菩提禪院前,一邊是堆積如山的賊人屍首,另一邊則是不斷蒐羅來的善民屍體,金剛門大方地提供白布,將這些慘死之人一一收斂,更有下院棺材鋪木匠熱火朝天的趕製薄木棺材,由義莊仵作驗明正身後入棺,上牛車,以二十餘名專門負責哭喪的“孝子”牽頭,沿路拋灑紙錢,拉往城西一片荒地埋葬。

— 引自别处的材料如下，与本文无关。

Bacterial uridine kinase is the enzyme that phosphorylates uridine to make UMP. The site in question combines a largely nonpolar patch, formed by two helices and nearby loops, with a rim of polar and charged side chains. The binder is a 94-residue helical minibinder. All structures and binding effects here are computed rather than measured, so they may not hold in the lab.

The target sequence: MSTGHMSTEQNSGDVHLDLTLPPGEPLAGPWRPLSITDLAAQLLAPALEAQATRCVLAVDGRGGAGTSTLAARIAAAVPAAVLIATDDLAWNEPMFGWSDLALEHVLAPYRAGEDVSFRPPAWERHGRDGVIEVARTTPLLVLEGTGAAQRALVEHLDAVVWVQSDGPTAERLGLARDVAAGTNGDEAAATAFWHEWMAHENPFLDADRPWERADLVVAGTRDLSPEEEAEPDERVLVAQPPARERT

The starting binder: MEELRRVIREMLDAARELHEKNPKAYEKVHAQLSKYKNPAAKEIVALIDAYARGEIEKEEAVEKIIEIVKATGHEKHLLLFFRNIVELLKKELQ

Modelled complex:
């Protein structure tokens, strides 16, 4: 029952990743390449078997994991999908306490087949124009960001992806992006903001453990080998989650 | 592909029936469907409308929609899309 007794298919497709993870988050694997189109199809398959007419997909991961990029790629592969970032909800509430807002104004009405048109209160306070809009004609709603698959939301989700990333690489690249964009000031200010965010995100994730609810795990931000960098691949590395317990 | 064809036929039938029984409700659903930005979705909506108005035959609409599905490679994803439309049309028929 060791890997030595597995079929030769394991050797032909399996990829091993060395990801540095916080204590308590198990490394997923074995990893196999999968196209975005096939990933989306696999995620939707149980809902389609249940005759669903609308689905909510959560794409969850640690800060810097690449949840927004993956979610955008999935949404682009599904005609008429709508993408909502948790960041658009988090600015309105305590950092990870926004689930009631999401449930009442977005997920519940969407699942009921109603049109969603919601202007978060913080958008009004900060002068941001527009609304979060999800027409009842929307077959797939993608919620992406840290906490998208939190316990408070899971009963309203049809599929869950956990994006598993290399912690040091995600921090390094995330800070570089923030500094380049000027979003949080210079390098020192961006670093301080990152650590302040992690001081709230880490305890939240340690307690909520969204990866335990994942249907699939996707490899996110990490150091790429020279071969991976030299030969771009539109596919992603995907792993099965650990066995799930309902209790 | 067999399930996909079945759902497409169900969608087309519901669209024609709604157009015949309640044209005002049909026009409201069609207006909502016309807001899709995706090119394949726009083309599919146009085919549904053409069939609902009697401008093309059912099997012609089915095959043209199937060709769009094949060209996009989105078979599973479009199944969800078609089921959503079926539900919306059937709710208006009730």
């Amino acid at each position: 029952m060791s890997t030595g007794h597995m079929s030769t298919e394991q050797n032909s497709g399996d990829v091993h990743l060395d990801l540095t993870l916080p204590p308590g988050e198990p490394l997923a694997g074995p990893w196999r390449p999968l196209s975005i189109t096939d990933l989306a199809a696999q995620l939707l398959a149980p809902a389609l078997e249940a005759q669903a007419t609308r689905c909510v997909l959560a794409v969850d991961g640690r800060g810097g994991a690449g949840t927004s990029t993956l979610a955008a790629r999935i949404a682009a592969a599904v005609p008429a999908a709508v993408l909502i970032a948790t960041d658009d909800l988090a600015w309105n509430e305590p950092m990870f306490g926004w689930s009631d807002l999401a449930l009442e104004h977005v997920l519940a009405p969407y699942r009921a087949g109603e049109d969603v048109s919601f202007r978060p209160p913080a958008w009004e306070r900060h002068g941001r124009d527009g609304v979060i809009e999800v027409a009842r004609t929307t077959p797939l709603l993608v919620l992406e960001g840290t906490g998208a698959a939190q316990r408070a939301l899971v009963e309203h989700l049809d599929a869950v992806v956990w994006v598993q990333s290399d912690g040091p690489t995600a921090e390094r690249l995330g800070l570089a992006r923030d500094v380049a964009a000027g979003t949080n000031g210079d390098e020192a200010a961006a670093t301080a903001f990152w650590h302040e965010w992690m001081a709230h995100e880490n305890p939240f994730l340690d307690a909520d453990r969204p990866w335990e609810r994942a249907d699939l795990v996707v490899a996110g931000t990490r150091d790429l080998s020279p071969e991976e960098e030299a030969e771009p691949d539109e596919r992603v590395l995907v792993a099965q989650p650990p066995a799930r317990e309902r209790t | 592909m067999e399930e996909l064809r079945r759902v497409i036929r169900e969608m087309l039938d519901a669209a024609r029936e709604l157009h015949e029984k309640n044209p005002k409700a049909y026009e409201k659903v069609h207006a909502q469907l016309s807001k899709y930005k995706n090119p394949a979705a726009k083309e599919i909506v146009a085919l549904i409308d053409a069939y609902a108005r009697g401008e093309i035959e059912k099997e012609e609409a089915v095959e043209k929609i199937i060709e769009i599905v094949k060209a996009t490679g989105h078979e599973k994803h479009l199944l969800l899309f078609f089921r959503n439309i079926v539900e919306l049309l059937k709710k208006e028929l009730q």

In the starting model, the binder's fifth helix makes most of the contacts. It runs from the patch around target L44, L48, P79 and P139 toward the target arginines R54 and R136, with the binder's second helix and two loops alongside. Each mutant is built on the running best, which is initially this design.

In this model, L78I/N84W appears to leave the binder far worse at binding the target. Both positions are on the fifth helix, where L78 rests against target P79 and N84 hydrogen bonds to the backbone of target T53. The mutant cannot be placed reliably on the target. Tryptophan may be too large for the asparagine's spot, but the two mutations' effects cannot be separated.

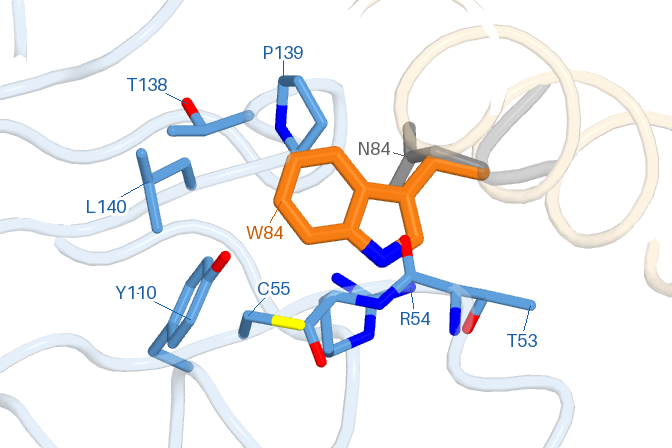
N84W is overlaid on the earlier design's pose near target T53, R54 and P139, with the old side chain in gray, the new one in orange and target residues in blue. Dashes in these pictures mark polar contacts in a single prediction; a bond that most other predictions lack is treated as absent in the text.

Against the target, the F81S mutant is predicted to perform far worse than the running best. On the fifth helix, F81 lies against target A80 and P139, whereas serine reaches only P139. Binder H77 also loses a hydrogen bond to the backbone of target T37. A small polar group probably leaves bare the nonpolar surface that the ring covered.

車隊緩緩地打城西而過,路過望樓之時,所有人都望向那站在望樓上的白袍老頭,隨行家屬紛紛朝著那站的筆直,凸著肚腩的白雲子磕頭謝恩,嚎哭之聲不絕於長街,周圍角落中有金剛門白袍僧負責看護,白雲老仙立在這裡已有半日,目光一直注視著北邊負責善後的菩提禪院,十二長老早已停了內鬥,親力親為地負責此次騷亂的各種收尾工作,誰也不想去惹這位突然“想要慈悲”的白雲老仙,誰知道他會不會又發什麼瘋,隨意找個由頭,非要摘了他們吃飯的傢伙。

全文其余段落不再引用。